● What is required
Extract the line that contains "Structural biologist: Yes, predicted" and every line after it to the end of the records below, exactly as written and nothing else.

- Opening Delimiter -

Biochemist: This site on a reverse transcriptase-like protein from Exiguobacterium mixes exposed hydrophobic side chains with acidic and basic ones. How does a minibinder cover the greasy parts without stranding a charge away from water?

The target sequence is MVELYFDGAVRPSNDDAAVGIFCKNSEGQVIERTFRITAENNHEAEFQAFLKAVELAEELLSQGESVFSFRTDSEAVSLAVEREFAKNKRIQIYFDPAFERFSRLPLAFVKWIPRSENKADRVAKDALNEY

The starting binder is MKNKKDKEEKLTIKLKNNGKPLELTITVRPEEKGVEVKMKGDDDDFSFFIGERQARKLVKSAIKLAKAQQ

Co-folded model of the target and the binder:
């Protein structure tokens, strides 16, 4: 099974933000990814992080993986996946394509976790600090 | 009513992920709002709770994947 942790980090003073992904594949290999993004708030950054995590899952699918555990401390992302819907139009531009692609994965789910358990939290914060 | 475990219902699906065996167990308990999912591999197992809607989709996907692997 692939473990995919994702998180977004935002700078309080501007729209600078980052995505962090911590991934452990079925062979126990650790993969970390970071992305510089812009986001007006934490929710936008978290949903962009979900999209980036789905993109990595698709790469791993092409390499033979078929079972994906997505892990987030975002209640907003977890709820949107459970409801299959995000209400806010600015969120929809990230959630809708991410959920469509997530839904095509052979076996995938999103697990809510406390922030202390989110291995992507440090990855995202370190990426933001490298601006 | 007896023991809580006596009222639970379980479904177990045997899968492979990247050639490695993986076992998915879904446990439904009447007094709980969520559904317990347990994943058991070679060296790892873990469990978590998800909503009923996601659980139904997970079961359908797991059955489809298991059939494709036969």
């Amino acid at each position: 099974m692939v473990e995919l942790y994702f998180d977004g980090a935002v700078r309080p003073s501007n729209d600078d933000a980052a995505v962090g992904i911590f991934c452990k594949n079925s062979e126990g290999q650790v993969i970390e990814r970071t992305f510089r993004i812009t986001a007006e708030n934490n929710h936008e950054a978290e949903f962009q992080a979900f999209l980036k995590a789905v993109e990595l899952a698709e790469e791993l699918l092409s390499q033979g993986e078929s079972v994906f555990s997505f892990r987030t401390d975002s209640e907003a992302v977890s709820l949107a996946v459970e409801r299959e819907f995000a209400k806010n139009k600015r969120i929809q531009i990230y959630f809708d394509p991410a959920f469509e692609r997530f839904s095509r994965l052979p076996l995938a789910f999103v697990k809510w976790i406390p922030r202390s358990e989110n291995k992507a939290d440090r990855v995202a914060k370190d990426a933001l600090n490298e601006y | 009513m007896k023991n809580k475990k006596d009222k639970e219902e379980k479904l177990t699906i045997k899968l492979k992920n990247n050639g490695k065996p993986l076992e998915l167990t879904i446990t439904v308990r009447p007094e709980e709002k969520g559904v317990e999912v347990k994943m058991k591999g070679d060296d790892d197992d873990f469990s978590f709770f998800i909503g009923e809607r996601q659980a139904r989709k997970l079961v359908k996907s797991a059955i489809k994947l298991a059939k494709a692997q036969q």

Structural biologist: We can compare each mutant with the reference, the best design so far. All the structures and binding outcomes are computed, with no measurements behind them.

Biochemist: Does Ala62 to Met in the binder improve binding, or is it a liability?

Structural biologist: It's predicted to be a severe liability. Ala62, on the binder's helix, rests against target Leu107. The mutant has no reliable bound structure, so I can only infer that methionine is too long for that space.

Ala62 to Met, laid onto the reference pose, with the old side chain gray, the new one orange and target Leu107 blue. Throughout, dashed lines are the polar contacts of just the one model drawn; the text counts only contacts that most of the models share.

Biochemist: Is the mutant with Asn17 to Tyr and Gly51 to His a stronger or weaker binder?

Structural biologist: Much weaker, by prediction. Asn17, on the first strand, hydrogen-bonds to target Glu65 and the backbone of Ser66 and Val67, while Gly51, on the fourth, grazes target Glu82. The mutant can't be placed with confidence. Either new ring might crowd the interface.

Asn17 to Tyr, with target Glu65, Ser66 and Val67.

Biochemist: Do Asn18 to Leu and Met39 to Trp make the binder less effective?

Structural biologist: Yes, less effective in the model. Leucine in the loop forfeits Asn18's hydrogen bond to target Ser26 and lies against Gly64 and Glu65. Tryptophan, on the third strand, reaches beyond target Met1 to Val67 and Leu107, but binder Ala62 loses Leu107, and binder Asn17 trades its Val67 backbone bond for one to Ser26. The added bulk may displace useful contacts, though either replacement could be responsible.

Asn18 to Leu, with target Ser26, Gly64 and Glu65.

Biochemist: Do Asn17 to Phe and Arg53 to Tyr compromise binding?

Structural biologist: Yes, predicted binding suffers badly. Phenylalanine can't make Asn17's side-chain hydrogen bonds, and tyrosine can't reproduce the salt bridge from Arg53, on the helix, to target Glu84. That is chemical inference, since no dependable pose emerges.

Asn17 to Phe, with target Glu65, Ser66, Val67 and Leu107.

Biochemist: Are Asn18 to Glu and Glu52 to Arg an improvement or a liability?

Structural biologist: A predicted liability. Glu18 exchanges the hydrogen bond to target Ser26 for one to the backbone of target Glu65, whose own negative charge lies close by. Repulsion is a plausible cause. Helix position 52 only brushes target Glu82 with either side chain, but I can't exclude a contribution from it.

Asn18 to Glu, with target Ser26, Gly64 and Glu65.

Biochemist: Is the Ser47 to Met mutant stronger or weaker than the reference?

- Closing Delimiter -

● Exercise result
Structural biologist: Yes, predicted binding suffers badly. Phenylalanine can't make Asn17's side-chain hydrogen bonds, and tyrosine can't reproduce the salt bridge from Arg53, on the helix, to target Glu84. That is chemical inference, since no dependable pose emerges.

Asn17 to Phe, with target Glu65, Ser66, Val67 and Leu107.

Biochemist: Are Asn18 to Glu and Glu52 to Arg an improvement or a liability?

Structural biologist: A predicted liability. Glu18 exchanges the hydrogen bond to target Ser26 for one to the backbone of target Glu65, whose own negative charge lies close by. Repulsion is a plausible cause. Helix position 52 only brushes target Glu82 with either side chain, but I can't exclude a contribution from it.

Asn18 to Glu, with target Ser26, Gly64 and Glu65.

Biochemist: Is the Ser47 to Met mutant stronger or weaker than the reference?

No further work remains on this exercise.